[AIM OF THE TASK]: Drop the images. Copy every line below character for character.

[PROVIDED RECORDS]:
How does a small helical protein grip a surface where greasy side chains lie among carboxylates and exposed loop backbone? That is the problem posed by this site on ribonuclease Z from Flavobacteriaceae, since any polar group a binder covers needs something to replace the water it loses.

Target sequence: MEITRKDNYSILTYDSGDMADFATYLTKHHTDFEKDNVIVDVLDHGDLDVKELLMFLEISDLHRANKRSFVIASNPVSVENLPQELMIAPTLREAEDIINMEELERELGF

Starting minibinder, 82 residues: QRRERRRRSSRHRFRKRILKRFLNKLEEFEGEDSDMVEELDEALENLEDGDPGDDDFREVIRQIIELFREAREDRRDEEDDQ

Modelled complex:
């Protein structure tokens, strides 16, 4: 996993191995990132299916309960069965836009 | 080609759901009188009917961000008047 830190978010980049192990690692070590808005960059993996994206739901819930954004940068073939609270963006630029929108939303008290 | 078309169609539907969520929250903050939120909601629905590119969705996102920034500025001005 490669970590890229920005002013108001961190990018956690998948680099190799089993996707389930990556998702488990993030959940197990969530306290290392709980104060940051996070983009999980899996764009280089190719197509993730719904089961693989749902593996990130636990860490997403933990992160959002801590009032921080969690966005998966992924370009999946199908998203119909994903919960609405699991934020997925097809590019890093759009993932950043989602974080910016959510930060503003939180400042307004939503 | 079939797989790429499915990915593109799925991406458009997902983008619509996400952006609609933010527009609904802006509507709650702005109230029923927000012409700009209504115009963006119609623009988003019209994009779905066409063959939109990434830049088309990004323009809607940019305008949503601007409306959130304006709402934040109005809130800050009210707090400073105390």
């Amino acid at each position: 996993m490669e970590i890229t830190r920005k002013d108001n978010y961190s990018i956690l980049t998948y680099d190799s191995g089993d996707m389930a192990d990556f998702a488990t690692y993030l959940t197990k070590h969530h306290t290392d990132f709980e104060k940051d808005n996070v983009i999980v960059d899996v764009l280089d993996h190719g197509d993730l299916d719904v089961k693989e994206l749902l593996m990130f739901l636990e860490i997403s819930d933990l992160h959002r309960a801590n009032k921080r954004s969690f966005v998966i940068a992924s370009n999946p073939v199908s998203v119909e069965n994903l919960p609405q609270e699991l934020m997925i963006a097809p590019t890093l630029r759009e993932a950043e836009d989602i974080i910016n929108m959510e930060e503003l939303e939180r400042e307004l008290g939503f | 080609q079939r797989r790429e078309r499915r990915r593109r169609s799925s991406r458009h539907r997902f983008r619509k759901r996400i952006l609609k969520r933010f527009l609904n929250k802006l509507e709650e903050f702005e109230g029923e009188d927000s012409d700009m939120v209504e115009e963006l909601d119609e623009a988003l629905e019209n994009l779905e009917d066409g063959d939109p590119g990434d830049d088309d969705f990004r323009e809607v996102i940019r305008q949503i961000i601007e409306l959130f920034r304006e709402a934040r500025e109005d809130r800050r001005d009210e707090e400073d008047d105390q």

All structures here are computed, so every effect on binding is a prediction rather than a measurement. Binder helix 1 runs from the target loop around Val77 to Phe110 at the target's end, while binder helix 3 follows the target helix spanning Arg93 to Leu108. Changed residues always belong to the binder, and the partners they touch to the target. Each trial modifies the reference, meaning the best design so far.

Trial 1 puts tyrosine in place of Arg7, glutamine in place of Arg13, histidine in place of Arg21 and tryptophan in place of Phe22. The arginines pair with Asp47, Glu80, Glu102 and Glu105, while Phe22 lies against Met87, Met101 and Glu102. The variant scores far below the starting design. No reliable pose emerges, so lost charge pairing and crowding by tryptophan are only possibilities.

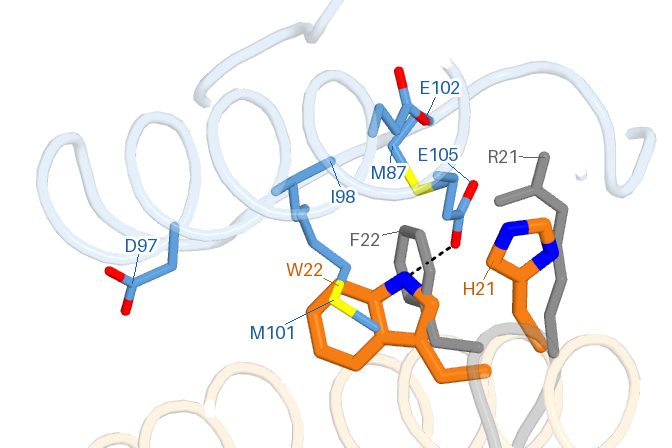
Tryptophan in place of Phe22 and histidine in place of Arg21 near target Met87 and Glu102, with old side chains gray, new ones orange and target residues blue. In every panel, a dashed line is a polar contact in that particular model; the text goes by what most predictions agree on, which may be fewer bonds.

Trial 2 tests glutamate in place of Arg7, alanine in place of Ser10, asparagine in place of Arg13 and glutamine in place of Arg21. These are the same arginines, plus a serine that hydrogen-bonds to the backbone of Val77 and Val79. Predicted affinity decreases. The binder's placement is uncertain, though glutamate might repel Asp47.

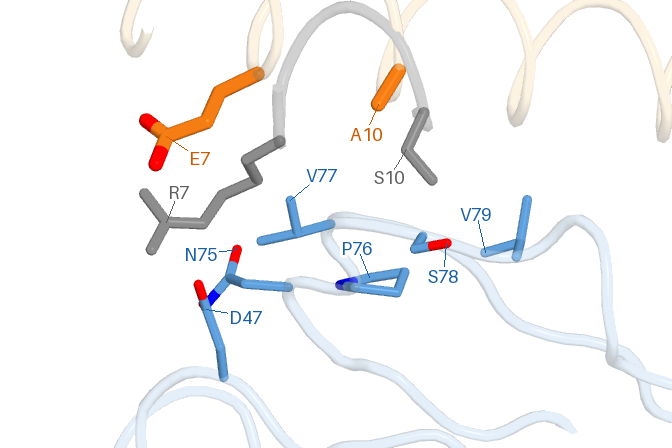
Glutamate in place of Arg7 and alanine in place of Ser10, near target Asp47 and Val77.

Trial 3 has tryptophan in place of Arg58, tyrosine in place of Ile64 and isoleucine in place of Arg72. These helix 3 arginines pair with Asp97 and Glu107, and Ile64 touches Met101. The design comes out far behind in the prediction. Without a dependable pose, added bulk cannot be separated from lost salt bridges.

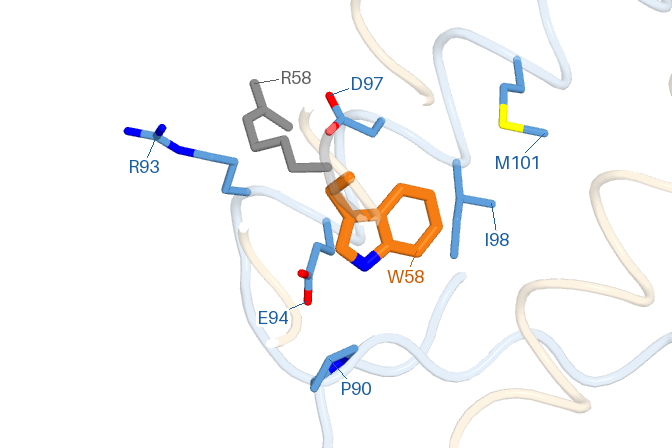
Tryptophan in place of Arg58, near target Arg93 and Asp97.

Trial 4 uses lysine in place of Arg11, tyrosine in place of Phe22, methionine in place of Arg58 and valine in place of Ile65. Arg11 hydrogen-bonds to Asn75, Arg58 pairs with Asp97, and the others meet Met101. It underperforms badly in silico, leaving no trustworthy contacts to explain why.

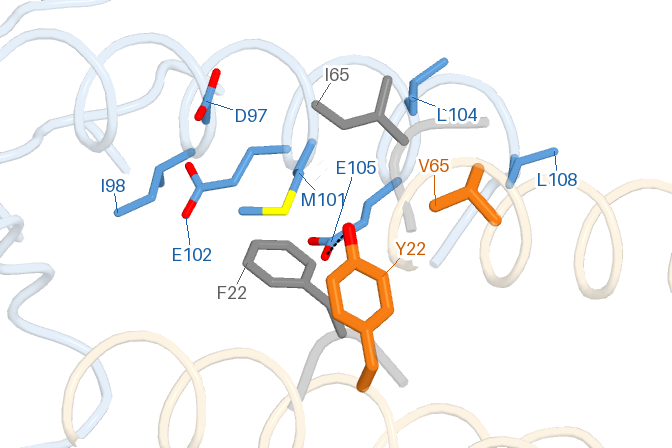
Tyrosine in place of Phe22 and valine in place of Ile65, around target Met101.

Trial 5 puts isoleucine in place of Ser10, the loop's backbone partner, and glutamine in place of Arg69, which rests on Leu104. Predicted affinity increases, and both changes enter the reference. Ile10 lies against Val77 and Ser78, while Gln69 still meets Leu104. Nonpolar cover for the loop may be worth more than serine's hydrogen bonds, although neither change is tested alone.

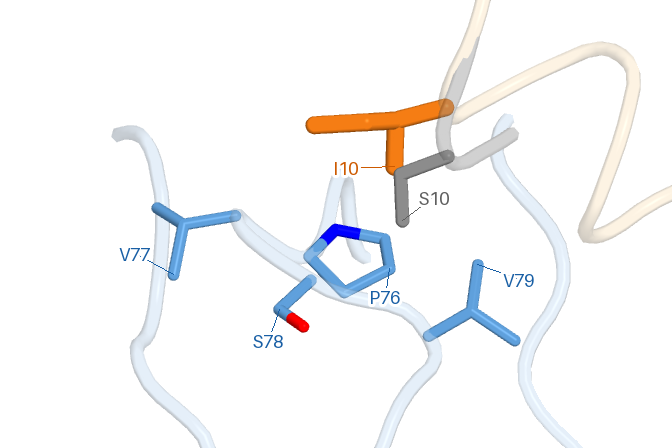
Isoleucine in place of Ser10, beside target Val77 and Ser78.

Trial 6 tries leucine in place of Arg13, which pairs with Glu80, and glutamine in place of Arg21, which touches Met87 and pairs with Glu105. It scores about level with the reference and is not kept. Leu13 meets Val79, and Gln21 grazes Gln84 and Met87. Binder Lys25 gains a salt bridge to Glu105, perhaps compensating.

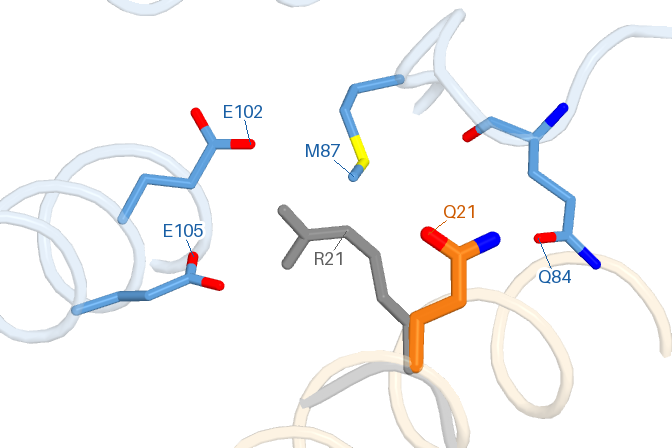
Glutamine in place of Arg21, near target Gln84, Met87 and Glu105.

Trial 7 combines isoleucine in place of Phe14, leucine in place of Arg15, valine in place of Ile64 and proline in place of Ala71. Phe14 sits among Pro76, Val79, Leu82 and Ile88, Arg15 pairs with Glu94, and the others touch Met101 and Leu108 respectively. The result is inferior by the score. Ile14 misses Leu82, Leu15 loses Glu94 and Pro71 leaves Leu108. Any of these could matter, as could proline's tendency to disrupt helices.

[RESULT FOR THIS TASK]:
How does a small helical protein grip a surface where greasy side chains lie among carboxylates and exposed loop backbone? That is the problem posed by this site on ribonuclease Z from Flavobacteriaceae, since any polar group a binder covers needs something to replace the water it loses.

Target sequence: MEITRKDNYSILTYDSGDMADFATYLTKHHTDFEKDNVIVDVLDHGDLDVKELLMFLEISDLHRANKRSFVIASNPVSVENLPQELMIAPTLREAEDIINMEELERELGF

Starting minibinder, 82 residues: QRRERRRRSSRHRFRKRILKRFLNKLEEFEGEDSDMVEELDEALENLEDGDPGDDDFREVIRQIIELFREAREDRRDEEDDQ

Modelled complex:
């Protein structure tokens, strides 16, 4: 996993191995990132299916309960069965836009 | 080609759901009188009917961000008047 830190978010980049192990690692070590808005960059993996994206739901819930954004940068073939609270963006630029929108939303008290 | 078309169609539907969520929250903050939120909601629905590119969705996102920034500025001005 490669970590890229920005002013108001961190990018956690998948680099190799089993996707389930990556998702488990993030959940197990969530306290290392709980104060940051996070983009999980899996764009280089190719197509993730719904089961693989749902593996990130636990860490997403933990992160959002801590009032921080969690966005998966992924370009999946199908998203119909994903919960609405699991934020997925097809590019890093759009993932950043989602974080910016959510930060503003939180400042307004939503 | 079939797989790429499915990915593109799925991406458009997902983008619509996400952006609609933010527009609904802006509507709650702005109230029923927000012409700009209504115009963006119609623009988003019209994009779905066409063959939109990434830049088309990004323009809607940019305008949503601007409306959130304006709402934040109005809130800050009210707090400073105390």
């Amino acid at each position: 996993m490669e970590i890229t830190r920005k002013d108001n978010y961190s990018i956690l980049t998948y680099d190799s191995g089993d996707m389930a192990d990556f998702a488990t690692y993030l959940t197990k070590h969530h306290t290392d990132f709980e104060k940051d808005n996070v983009i999980v960059d899996v764009l280089d993996h190719g197509d993730l299916d719904v089961k693989e994206l749902l593996m990130f739901l636990e860490i997403s819930d933990l992160h959002r309960a801590n009032k921080r954004s969690f966005v998966i940068a992924s370009n999946p073939v199908s998203v119909e069965n994903l919960p609405q609270e699991l934020m997925i963006a097809p590019t890093l630029r759009e993932a950043e836009d989602i974080i910016n929108m959510e930060e503003l939303e939180r400042e307004l008290g939503f | 080609q079939r797989r790429e078309r499915r990915r593109r169609s799925s991406r458009h539907r997902f983008r619509k759901r996400i952006l609609k969520r933010f527009l609904n929250k802006l509507e709650e903050f702005e109230g029923e009188d927000s012409d700009m939120v209504e115009e963006l909601d119609e623009a988003l629905e019209n994009l779905e009917d066409g063959d939109p590119g990434d830049d088309d969705f990004r323009e809607v996102i940019r305008q949503i961000i601007e409306l959130f920034r304006e709402a934040r500025e109005d809130r800050r001005d009210e707090e400073d008047d105390q």

All structures here are computed, so every effect on binding is a prediction rather than a measurement. Binder helix 1 runs from the target loop around Val77 to Phe110 at the target's end, while binder helix 3 follows the target helix spanning Arg93 to Leu108. Changed residues always belong to the binder, and the partners they touch to the target. Each trial modifies the reference, meaning the best design so far.

Trial 1 puts tyrosine in place of Arg7, glutamine in place of Arg13, histidine in place of Arg21 and tryptophan in place of Phe22. The arginines pair with Asp47, Glu80, Glu102 and Glu105, while Phe22 lies against Met87, Met101 and Glu102. The variant scores far below the starting design. No reliable pose emerges, so lost charge pairing and crowding by tryptophan are only possibilities.

Tryptophan in place of Phe22 and histidine in place of Arg21 near target Met87 and Glu102, with old side chains gray, new ones orange and target residues blue. In every panel, a dashed line is a polar contact in that particular model; the text goes by what most predictions agree on, which may be fewer bonds.

Trial 2 tests glutamate in place of Arg7, alanine in place of Ser10, asparagine in place of Arg13 and glutamine in place of Arg21. These are the same arginines, plus a serine that hydrogen-bonds to the backbone of Val77 and Val79. Predicted affinity decreases. The binder's placement is uncertain, though glutamate might repel Asp47.

Glutamate in place of Arg7 and alanine in place of Ser10, near target Asp47 and Val77.

Trial 3 has tryptophan in place of Arg58, tyrosine in place of Ile64 and isoleucine in place of Arg72. These helix 3 arginines pair with Asp97 and Glu107, and Ile64 touches Met101. The design comes out far behind in the prediction. Without a dependable pose, added bulk cannot be separated from lost salt bridges.

Tryptophan in place of Arg58, near target Arg93 and Asp97.

Trial 4 uses lysine in place of Arg11, tyrosine in place of Phe22, methionine in place of Arg58 and valine in place of Ile65. Arg11 hydrogen-bonds to Asn75, Arg58 pairs with Asp97, and the others meet Met101. It underperforms badly in silico, leaving no trustworthy contacts to explain why.

Tyrosine in place of Phe22 and valine in place of Ile65, around target Met101.

Trial 5 puts isoleucine in place of Ser10, the loop's backbone partner, and glutamine in place of Arg69, which rests on Leu104. Predicted affinity increases, and both changes enter the reference. Ile10 lies against Val77 and Ser78, while Gln69 still meets Leu104. Nonpolar cover for the loop may be worth more than serine's hydrogen bonds, although neither change is tested alone.

Isoleucine in place of Ser10, beside target Val77 and Ser78.

Trial 6 tries leucine in place of Arg13, which pairs with Glu80, and glutamine in place of Arg21, which touches Met87 and pairs with Glu105. It scores about level with the reference and is not kept. Leu13 meets Val79, and Gln21 grazes Gln84 and Met87. Binder Lys25 gains a salt bridge to Glu105, perhaps compensating.

Glutamine in place of Arg21, near target Gln84, Met87 and Glu105.

Trial 7 combines isoleucine in place of Phe14, leucine in place of Arg15, valine in place of Ile64 and proline in place of Ala71. Phe14 sits among Pro76, Val79, Leu82 and Ile88, Arg15 pairs with Glu94, and the others touch Met101 and Leu108 respectively. The result is inferior by the score. Ile14 misses Leu82, Leu15 loses Glu94 and Pro71 leaves Leu108. Any of these could matter, as could proline's tendency to disrupt helices.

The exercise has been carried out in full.